As the government conceded, the categories of investment where the rules can be tightened have been constrained, and existing regulation of various services and investments are locked in so they can’t be made more restrictive in the future.
Some of the so-called protections for environment, health and regulatory objectives in the investment chapter are a nonsense – they allow the government to do what the chapter allows the government to do. The wording of the annex on expropriation, which supposedly restricts the scope of indirect or regulatory expropriation – where regulations are challenged for eroding the value of an investment – is weaker than other New Zealand agreements.
The general exception provision, which provides only weak protection for public health or environment measures at best, does not apply to the investment chapter. Instead, there are highly contestable rights to adopt rules for ‘legitimate public policy’ reasons, but those apply only to some rules and will be interpreted by ad hoc investment arbitrators.
There are some attempts to rein in the ISDS process, but they do not address the major concerns. The arbitrators are still likely to be drawn from a small club (often referred to as the mafia) who are also investment lawyers; there are no conflict of interest rules, merely that they must be developed before the agreement comes into force; there is no appeal; compound interest can still be awarded; and the kinds of damages that be claimed are still extensive.

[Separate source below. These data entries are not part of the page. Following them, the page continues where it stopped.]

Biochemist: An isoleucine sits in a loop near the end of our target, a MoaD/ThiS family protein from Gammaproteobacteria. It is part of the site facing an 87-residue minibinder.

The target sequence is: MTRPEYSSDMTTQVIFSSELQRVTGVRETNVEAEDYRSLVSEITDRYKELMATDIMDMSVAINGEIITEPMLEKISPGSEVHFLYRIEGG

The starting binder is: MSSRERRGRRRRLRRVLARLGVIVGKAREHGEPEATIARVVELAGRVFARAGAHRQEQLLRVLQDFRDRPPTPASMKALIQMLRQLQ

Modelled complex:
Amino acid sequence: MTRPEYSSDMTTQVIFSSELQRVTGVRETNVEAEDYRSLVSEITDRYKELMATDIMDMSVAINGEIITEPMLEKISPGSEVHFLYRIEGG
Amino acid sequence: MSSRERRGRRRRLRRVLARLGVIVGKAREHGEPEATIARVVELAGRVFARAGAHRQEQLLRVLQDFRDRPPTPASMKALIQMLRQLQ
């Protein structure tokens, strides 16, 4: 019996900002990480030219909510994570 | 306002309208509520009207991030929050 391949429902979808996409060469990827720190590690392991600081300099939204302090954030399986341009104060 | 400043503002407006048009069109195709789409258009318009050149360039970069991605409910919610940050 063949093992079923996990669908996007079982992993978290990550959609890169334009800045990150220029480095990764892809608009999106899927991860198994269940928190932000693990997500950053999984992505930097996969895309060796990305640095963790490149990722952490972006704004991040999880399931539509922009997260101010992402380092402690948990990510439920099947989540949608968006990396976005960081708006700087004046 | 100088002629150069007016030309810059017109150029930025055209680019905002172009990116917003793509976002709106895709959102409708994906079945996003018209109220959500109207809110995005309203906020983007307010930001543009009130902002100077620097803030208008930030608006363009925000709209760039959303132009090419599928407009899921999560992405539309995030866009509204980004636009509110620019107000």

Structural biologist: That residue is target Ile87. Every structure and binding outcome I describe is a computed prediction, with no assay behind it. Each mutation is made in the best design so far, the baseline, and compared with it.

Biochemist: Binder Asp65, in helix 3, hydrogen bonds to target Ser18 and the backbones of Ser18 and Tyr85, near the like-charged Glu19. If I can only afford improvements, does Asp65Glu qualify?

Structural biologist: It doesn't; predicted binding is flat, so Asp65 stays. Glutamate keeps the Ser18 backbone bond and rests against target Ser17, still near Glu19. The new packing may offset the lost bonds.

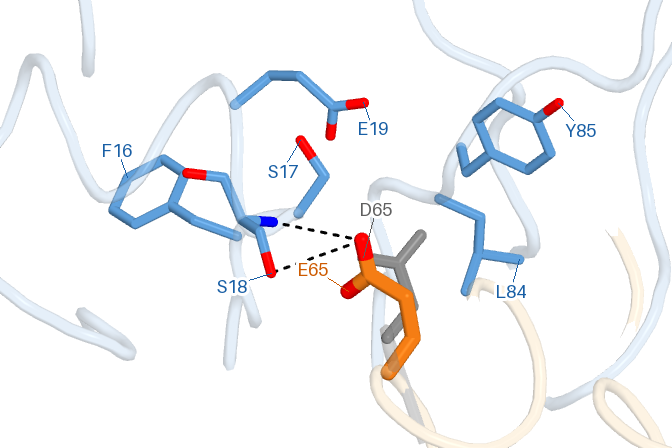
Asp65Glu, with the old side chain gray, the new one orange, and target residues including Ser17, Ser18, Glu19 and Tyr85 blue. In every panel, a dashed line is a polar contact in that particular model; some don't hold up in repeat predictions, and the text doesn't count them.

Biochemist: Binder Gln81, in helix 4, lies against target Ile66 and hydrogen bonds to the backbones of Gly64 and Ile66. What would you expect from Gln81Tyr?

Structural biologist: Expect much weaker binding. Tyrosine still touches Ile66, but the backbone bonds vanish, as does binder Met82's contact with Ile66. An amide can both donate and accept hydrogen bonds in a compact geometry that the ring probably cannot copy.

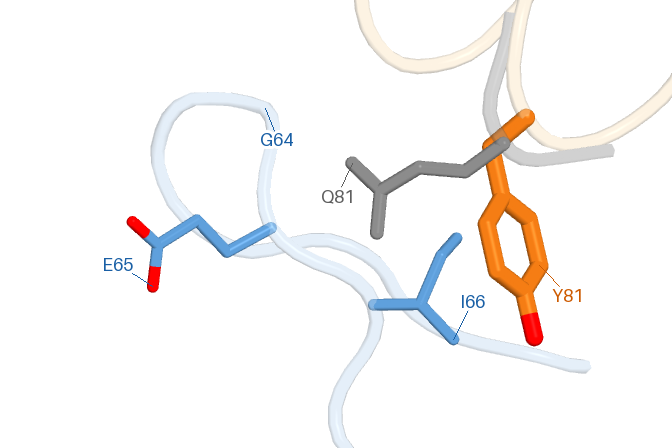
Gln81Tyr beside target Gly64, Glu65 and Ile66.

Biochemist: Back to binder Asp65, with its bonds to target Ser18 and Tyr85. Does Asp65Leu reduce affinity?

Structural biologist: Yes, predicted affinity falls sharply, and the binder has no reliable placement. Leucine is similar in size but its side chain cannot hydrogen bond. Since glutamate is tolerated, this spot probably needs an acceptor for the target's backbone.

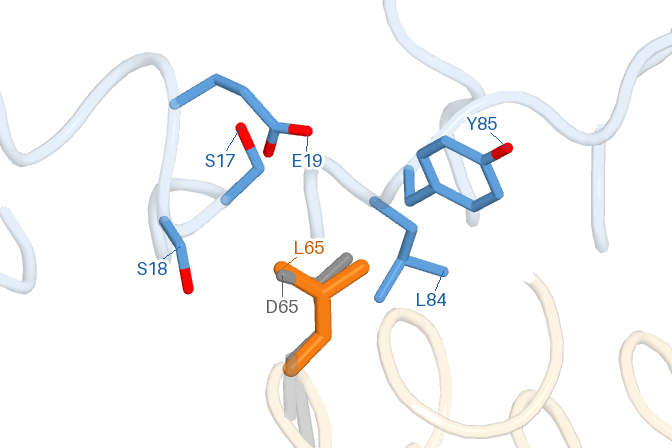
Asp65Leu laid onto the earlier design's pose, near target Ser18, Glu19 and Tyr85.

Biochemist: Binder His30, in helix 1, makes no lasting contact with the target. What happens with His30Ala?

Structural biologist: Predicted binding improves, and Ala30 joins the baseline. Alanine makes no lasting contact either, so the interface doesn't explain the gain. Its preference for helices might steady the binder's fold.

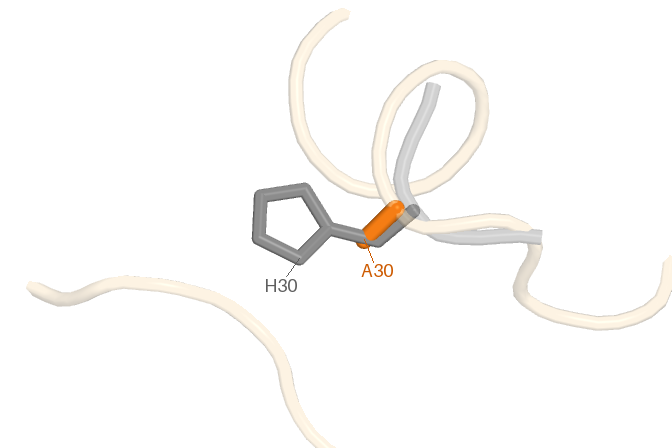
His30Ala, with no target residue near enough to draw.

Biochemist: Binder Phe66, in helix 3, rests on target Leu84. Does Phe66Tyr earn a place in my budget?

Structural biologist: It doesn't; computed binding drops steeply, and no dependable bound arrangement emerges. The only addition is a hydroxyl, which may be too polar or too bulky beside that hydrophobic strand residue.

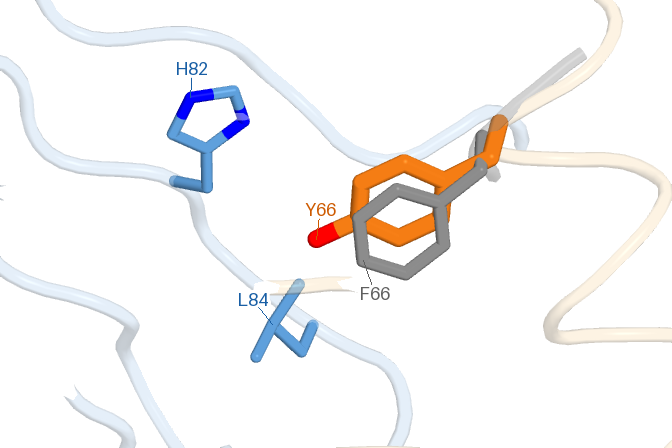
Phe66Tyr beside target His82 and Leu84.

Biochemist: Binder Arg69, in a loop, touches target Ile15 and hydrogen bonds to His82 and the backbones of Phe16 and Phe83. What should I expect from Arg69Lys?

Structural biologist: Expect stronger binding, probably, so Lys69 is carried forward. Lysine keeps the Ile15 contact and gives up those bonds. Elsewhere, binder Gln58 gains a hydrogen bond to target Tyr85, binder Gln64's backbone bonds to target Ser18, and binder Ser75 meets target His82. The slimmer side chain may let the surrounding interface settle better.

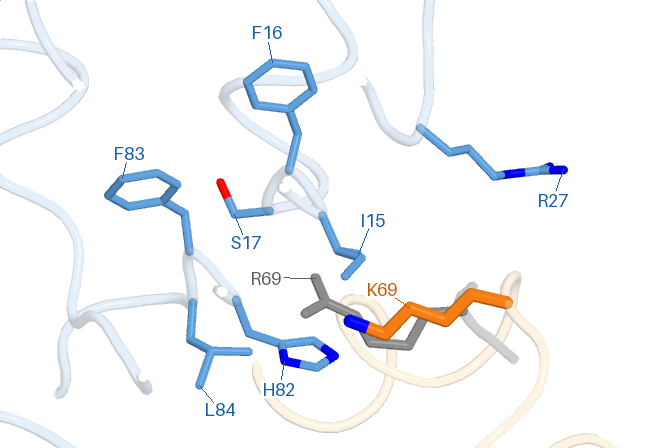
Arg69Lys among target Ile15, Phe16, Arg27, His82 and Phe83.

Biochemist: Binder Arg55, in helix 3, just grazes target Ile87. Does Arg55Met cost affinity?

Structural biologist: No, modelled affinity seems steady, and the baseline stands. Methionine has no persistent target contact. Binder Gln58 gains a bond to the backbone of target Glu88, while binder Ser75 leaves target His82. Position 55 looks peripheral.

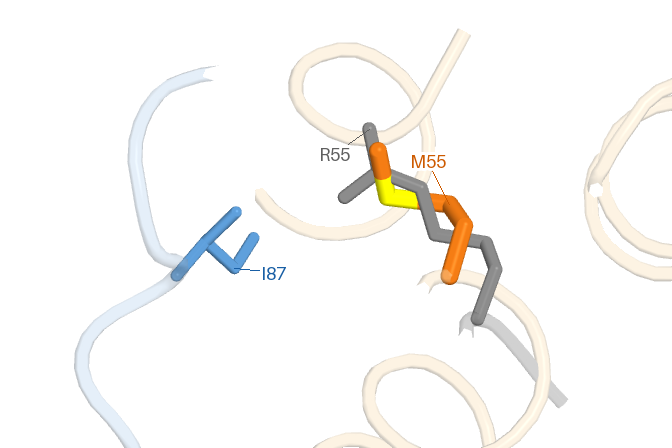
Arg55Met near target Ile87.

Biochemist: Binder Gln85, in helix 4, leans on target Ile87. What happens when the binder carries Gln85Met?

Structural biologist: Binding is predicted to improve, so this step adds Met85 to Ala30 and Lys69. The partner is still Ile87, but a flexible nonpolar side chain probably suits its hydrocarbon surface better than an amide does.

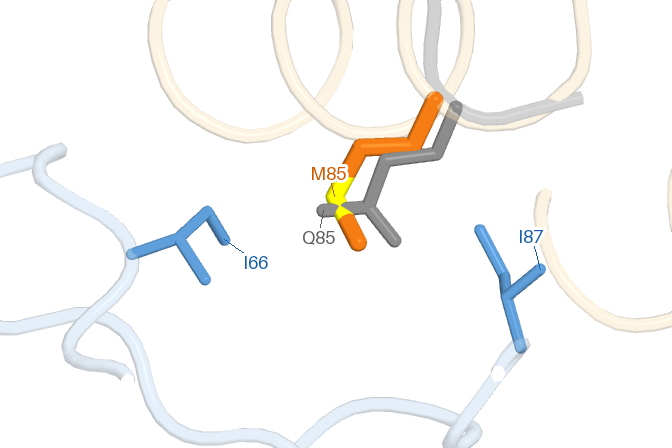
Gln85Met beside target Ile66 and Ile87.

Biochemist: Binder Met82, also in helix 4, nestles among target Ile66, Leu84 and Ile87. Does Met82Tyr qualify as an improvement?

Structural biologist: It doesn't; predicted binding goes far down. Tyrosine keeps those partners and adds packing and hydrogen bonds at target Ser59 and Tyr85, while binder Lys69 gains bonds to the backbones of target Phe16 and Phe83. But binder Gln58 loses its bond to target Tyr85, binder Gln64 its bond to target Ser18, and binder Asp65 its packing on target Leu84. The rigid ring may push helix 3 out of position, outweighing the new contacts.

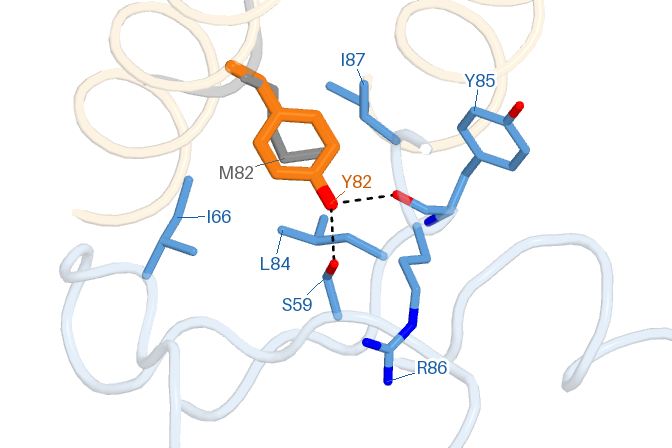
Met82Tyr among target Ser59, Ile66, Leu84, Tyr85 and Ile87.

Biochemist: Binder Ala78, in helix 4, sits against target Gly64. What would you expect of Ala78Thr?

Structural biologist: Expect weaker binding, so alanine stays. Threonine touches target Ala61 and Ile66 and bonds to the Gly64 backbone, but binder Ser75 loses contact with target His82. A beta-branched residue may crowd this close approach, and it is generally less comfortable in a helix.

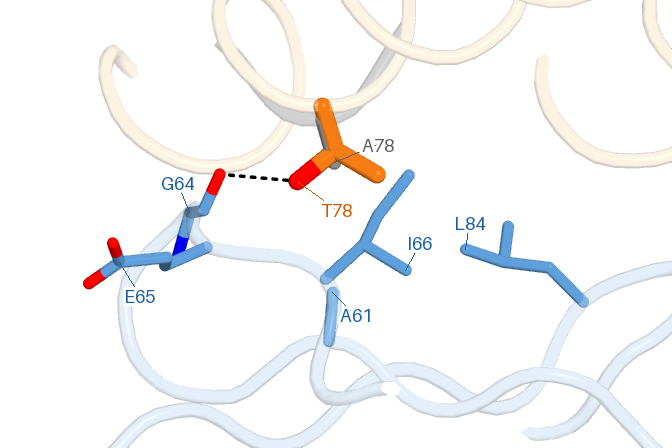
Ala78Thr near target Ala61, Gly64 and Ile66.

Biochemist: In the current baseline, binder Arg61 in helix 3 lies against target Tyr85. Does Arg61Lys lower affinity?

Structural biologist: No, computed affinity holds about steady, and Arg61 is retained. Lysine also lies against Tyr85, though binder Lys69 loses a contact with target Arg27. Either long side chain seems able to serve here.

A further, fundamental problem is that investment tribunals have proved adept at reading down or circumventing attempts to constrain the adventurism of the tribunals, including provisions on which parties to the TPPA claim the right to make binding interpretations that the tribunals must follow.
The tobacco-specific exception applies only to disputes brought by investors under the investment chapter, where a country opts to exclude it. Unlike the proposed Malaysian carveout for tobacco control measures from the entire agreement, it does not apply to other chapters, such as labelling rules, intellectual property, or the investment chapter itself. (Australia’s plain packaging law is currently facing a dispute over labelling and intellectual property in the WTO).
There is at least some provision for countries to impose capital controls, which does not exist in standard US FTAs. But it is circumscribed by almost impossible conditions.
There are serious new constraints on financial regulation, including of cross-border financial transactions and data flows, which require further careful study.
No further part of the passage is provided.